[Data entries]
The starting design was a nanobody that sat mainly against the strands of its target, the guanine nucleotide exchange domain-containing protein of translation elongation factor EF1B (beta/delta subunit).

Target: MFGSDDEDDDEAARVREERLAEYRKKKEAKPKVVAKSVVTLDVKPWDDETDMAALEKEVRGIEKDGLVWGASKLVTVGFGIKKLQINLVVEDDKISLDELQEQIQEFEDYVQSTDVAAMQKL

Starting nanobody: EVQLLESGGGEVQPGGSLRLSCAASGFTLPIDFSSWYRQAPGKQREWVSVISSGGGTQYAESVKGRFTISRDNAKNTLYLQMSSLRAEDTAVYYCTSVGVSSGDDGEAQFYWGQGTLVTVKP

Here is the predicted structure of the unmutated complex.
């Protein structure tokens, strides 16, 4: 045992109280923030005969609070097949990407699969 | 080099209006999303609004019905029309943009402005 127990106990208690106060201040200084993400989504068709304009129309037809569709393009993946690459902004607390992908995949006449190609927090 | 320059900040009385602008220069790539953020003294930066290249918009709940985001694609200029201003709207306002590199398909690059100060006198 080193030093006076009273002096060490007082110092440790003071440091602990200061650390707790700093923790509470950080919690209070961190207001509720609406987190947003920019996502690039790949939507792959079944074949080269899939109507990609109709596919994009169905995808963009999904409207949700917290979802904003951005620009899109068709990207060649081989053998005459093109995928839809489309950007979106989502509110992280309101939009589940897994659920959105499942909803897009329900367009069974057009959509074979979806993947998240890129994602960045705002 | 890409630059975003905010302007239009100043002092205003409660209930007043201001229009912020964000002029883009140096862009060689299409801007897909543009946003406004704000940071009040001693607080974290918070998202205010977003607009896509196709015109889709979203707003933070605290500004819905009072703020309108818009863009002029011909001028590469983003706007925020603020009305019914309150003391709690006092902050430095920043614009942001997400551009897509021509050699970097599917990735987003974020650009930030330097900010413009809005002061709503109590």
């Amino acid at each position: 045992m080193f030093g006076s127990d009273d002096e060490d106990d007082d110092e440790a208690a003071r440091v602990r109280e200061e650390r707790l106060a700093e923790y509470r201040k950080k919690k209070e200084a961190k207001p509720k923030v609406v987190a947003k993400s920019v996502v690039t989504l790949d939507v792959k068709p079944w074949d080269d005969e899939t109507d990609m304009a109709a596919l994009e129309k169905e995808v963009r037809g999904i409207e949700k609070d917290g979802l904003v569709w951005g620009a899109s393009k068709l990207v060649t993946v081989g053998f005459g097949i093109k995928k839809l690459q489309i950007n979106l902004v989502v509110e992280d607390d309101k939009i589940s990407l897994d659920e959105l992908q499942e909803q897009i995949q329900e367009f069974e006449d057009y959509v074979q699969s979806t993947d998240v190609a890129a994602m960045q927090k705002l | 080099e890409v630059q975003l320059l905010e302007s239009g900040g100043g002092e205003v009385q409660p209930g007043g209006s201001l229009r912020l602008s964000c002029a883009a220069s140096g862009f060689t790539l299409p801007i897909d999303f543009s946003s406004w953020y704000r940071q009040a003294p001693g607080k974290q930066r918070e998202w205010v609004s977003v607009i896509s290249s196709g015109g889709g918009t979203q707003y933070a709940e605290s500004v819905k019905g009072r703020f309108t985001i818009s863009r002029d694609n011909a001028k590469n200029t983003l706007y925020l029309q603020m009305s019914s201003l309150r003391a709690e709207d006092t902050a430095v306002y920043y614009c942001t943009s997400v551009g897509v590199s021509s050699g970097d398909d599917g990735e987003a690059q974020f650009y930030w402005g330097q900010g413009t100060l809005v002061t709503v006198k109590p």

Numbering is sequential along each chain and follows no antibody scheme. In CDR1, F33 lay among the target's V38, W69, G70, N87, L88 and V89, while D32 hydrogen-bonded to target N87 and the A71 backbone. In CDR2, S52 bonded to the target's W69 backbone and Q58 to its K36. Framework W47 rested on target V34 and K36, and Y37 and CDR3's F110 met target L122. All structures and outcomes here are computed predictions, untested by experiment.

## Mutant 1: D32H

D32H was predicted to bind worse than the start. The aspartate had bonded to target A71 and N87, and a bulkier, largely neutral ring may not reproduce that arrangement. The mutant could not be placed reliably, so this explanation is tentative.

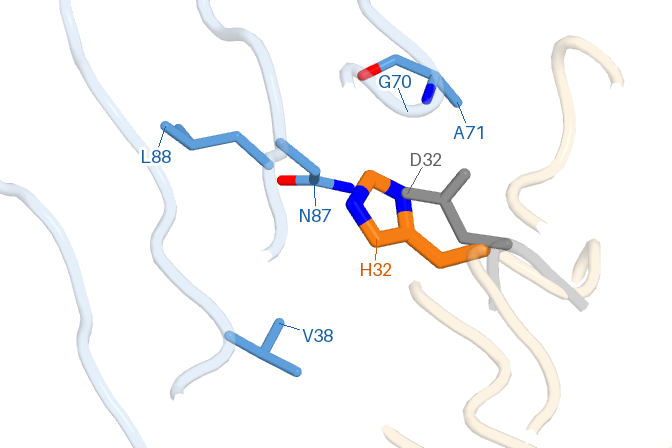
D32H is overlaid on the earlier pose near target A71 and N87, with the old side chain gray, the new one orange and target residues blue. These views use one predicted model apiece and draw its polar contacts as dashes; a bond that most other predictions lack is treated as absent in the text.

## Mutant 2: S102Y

▶ _What is being asked_: Give an exact copy of the lines above, from the top of the records to the line that contains "Here is the", taking in both ends.

▶ _Answer area_:
The starting design was a nanobody that sat mainly against the strands of its target, the guanine nucleotide exchange domain-containing protein of translation elongation factor EF1B (beta/delta subunit).

Target: MFGSDDEDDDEAARVREERLAEYRKKKEAKPKVVAKSVVTLDVKPWDDETDMAALEKEVRGIEKDGLVWGASKLVTVGFGIKKLQINLVVEDDKISLDELQEQIQEFEDYVQSTDVAAMQKL

Starting nanobody: EVQLLESGGGEVQPGGSLRLSCAASGFTLPIDFSSWYRQAPGKQREWVSVISSGGGTQYAESVKGRFTISRDNAKNTLYLQMSSLRAEDTAVYYCTSVGVSSGDDGEAQFYWGQGTLVTVKP

Here is the predicted structure of the unmutated complex.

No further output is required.